***** Material provided

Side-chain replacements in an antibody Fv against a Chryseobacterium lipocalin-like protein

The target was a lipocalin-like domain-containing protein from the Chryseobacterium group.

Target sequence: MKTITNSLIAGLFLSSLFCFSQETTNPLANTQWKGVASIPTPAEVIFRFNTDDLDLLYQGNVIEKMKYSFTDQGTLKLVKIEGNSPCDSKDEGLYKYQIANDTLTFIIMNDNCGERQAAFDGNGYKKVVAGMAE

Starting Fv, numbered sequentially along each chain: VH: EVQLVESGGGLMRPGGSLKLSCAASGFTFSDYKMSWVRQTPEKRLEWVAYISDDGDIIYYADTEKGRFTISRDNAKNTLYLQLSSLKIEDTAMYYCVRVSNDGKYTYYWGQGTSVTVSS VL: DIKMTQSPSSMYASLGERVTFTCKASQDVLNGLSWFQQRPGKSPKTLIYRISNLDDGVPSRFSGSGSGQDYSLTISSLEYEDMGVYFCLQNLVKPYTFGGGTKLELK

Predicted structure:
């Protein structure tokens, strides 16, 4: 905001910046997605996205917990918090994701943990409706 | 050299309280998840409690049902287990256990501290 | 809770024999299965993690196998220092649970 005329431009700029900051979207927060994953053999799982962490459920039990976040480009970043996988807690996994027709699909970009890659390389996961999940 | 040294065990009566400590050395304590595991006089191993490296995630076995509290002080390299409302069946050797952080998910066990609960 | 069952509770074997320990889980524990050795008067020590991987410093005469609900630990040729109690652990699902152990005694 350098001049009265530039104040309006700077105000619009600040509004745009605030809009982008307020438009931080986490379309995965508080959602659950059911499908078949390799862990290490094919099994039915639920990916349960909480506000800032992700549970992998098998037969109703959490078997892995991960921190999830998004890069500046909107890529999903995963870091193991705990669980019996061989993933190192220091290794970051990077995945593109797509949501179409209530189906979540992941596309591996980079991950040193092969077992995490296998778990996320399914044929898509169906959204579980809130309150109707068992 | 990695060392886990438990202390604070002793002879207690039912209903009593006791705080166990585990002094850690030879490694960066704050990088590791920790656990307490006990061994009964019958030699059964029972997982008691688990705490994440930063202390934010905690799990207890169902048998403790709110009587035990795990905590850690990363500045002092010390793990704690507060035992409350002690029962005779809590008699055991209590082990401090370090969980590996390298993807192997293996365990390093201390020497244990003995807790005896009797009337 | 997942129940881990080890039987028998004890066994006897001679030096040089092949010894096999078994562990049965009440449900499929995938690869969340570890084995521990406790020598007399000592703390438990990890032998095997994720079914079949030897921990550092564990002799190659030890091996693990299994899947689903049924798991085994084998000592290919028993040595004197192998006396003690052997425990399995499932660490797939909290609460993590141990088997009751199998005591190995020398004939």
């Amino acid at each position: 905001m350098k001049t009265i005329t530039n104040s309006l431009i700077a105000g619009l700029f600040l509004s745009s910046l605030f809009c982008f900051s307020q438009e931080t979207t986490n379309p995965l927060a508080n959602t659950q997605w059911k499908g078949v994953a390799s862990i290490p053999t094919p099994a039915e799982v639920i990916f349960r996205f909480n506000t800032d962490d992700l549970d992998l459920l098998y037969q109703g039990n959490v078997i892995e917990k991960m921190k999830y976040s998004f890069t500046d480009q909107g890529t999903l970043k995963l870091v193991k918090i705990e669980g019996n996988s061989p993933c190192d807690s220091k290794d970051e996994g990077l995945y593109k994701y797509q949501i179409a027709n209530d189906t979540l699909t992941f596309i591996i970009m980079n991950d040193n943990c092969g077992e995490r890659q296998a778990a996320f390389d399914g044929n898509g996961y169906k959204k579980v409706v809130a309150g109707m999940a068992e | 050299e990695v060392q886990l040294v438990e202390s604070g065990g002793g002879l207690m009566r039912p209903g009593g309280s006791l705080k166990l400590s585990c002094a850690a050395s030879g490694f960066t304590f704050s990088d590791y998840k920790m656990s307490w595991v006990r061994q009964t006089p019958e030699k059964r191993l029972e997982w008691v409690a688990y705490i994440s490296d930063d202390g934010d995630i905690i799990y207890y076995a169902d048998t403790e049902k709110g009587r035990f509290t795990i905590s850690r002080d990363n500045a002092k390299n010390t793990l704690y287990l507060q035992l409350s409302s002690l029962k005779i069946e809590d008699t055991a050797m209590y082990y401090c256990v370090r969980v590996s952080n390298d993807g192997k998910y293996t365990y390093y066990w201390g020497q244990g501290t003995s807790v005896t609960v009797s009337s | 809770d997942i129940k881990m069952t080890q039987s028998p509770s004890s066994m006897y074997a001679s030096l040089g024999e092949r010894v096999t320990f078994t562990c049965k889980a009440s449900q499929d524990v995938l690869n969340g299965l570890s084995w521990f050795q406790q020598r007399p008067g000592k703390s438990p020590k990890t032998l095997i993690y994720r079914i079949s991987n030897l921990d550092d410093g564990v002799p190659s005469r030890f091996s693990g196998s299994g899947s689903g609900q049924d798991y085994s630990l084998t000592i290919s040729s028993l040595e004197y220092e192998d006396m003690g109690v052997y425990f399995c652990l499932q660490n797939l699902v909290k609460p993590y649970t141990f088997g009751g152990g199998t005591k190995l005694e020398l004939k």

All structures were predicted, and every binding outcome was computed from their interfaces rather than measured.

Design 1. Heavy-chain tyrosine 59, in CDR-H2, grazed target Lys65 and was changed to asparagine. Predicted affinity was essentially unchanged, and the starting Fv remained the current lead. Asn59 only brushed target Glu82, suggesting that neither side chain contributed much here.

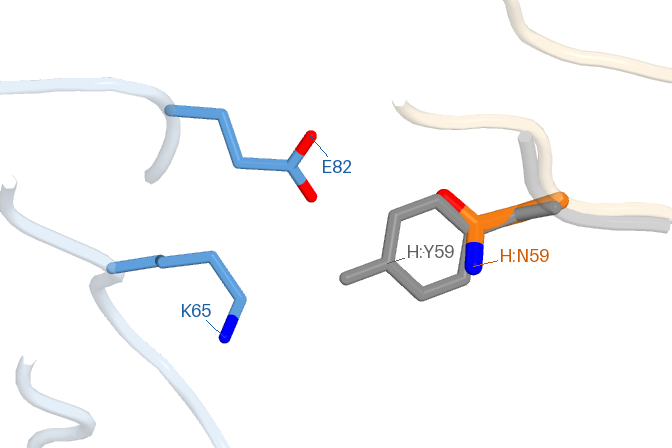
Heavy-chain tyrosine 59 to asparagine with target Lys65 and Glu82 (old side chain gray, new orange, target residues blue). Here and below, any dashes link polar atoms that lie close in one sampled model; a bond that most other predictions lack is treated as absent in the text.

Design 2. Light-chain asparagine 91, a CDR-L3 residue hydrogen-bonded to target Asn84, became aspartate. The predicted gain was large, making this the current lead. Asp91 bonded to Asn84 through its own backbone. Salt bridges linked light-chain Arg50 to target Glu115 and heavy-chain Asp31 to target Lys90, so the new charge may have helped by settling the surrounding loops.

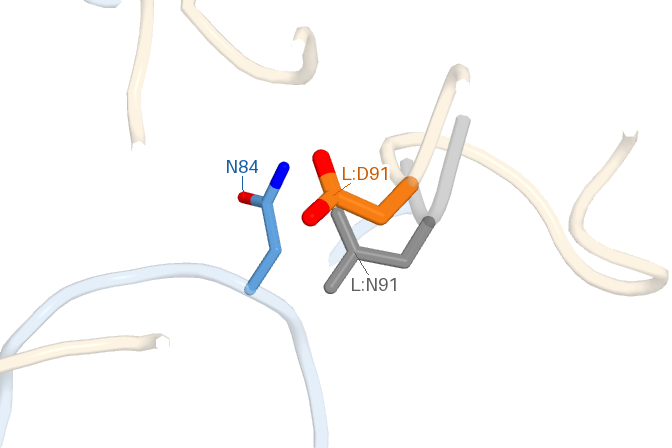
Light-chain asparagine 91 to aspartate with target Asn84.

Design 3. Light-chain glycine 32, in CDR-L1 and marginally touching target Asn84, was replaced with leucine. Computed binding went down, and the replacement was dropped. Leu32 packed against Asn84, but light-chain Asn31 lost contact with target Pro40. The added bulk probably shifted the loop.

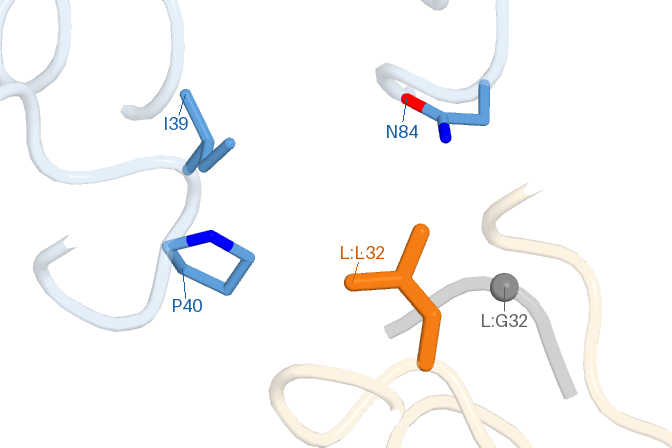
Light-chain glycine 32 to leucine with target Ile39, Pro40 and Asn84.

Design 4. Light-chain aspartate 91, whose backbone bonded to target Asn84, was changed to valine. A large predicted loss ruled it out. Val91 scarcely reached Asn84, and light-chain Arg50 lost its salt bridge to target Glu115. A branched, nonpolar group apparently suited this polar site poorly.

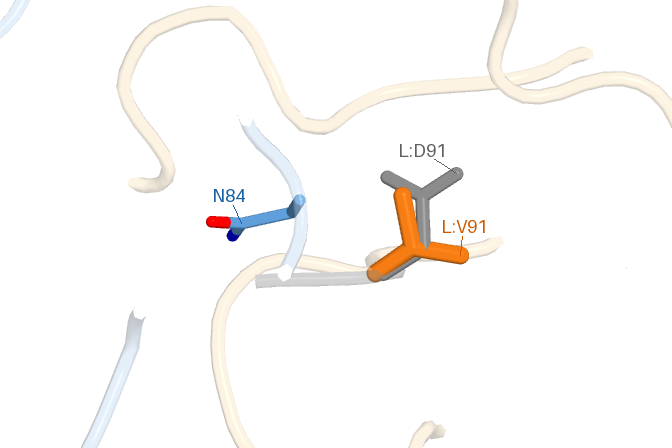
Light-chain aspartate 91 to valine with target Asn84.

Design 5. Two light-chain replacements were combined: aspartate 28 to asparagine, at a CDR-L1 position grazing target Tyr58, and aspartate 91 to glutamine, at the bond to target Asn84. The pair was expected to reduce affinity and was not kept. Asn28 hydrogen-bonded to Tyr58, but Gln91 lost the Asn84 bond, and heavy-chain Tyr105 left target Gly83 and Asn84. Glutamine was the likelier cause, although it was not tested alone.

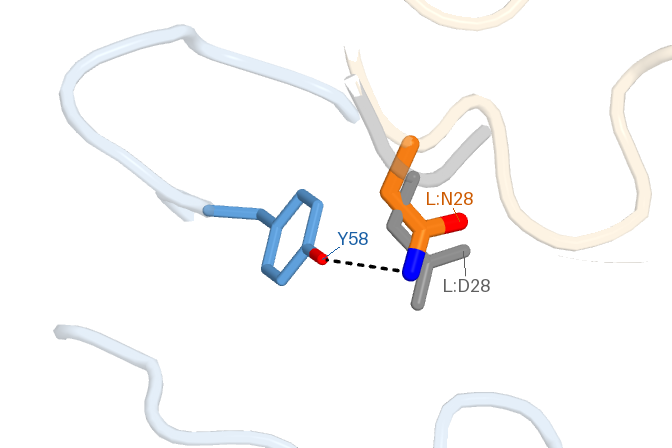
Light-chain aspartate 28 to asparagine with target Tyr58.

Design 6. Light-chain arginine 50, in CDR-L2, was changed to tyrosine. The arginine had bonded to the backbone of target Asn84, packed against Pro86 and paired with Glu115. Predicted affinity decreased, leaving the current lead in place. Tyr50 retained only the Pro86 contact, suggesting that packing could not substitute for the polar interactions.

**********

Exercise aim: In the listing, find every line with the word "leucine" and return it.

Reply to the exercise:
Design 3. Light-chain glycine 32, in CDR-L1 and marginally touching target Asn84, was replaced with leucine. Computed binding went down, and the replacement was dropped. Leu32 packed against Asn84, but light-chain Asn31 lost contact with target Pro40. The added bulk probably shifted the loop.
Light-chain glycine 32 to leucine with target Ile39, Pro40 and Asn84.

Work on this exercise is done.